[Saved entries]
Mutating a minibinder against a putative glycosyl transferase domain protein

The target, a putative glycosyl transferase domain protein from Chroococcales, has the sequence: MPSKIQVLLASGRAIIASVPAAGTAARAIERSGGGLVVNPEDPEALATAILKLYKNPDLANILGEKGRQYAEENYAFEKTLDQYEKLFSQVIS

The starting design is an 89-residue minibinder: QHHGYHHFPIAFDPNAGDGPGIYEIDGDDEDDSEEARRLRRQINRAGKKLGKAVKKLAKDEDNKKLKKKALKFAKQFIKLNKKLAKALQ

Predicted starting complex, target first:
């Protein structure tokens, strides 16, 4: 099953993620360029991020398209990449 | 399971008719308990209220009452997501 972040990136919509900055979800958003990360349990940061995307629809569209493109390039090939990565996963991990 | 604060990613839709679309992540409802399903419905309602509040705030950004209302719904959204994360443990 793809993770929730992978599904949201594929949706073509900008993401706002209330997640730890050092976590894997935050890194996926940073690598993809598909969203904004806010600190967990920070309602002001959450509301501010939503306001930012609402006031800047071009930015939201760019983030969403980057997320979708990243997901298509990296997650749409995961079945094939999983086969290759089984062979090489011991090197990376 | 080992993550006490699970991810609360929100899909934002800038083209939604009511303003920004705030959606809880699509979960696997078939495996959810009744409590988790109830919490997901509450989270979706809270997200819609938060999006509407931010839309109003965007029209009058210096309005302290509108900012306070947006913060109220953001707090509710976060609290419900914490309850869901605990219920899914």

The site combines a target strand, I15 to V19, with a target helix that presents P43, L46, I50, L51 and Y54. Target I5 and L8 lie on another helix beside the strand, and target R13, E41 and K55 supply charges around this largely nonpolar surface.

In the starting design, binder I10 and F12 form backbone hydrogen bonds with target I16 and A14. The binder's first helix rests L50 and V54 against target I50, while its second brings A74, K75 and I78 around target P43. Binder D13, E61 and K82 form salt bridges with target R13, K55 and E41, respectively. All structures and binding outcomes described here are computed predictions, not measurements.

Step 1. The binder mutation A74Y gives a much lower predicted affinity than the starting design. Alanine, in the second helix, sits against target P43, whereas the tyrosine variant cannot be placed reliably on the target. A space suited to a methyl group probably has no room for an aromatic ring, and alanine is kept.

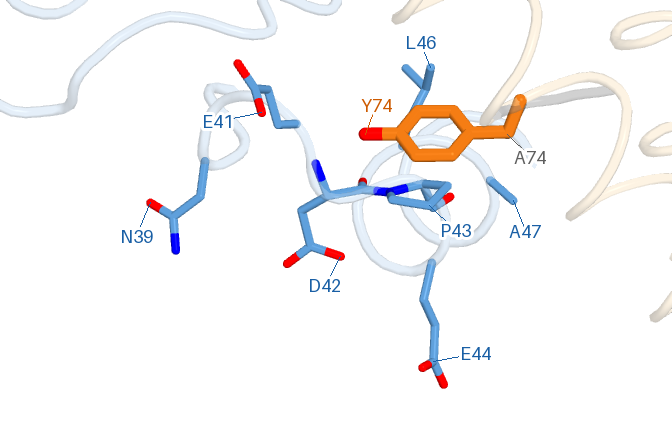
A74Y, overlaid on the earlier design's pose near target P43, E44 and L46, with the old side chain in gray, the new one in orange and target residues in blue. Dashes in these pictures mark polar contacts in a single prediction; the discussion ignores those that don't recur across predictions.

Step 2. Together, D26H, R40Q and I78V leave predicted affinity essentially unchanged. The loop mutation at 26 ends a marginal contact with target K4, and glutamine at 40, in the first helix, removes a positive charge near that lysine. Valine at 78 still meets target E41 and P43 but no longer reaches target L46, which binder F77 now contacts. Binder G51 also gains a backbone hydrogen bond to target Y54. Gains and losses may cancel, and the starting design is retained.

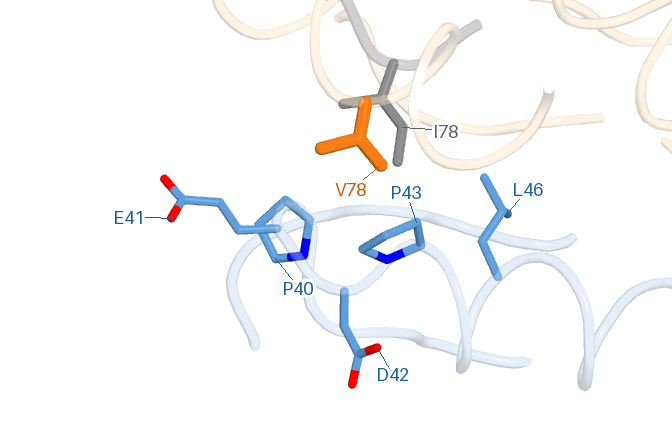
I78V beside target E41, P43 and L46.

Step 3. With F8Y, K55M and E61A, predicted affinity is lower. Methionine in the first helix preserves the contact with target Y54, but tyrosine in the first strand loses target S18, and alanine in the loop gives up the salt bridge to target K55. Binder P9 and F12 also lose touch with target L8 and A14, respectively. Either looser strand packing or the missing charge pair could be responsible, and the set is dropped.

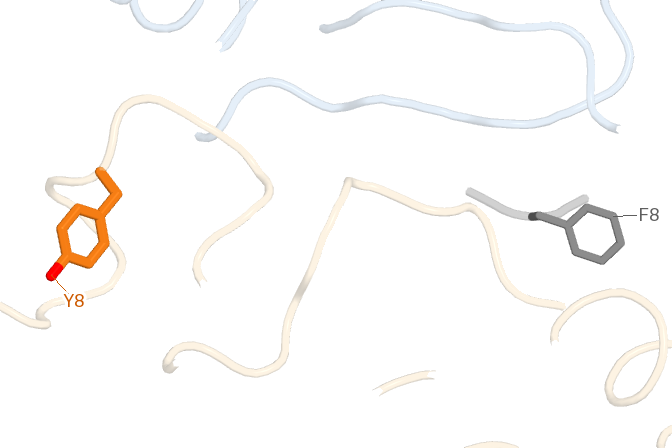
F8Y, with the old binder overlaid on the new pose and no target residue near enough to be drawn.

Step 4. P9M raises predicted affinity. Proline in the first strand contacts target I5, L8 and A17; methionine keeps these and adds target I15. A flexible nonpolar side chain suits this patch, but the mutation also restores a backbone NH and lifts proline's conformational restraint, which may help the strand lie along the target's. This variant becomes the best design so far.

■ BRIEF:
Copy the final portion of the records: every line from the one containing "Step 2. Together, D26H, R40Q" through the last, word for word, without pictures.

■ RESPONSE:
Step 2. Together, D26H, R40Q and I78V leave predicted affinity essentially unchanged. The loop mutation at 26 ends a marginal contact with target K4, and glutamine at 40, in the first helix, removes a positive charge near that lysine. Valine at 78 still meets target E41 and P43 but no longer reaches target L46, which binder F77 now contacts. Binder G51 also gains a backbone hydrogen bond to target Y54. Gains and losses may cancel, and the starting design is retained.

I78V beside target E41, P43 and L46.

Step 3. With F8Y, K55M and E61A, predicted affinity is lower. Methionine in the first helix preserves the contact with target Y54, but tyrosine in the first strand loses target S18, and alanine in the loop gives up the salt bridge to target K55. Binder P9 and F12 also lose touch with target L8 and A14, respectively. Either looser strand packing or the missing charge pair could be responsible, and the set is dropped.

F8Y, with the old binder overlaid on the new pose and no target residue near enough to be drawn.

Step 4. P9M raises predicted affinity. Proline in the first strand contacts target I5, L8 and A17; methionine keeps these and adds target I15. A flexible nonpolar side chain suits this patch, but the mutation also restores a backbone NH and lifts proline's conformational restraint, which may help the strand lie along the target's. This variant becomes the best design so far.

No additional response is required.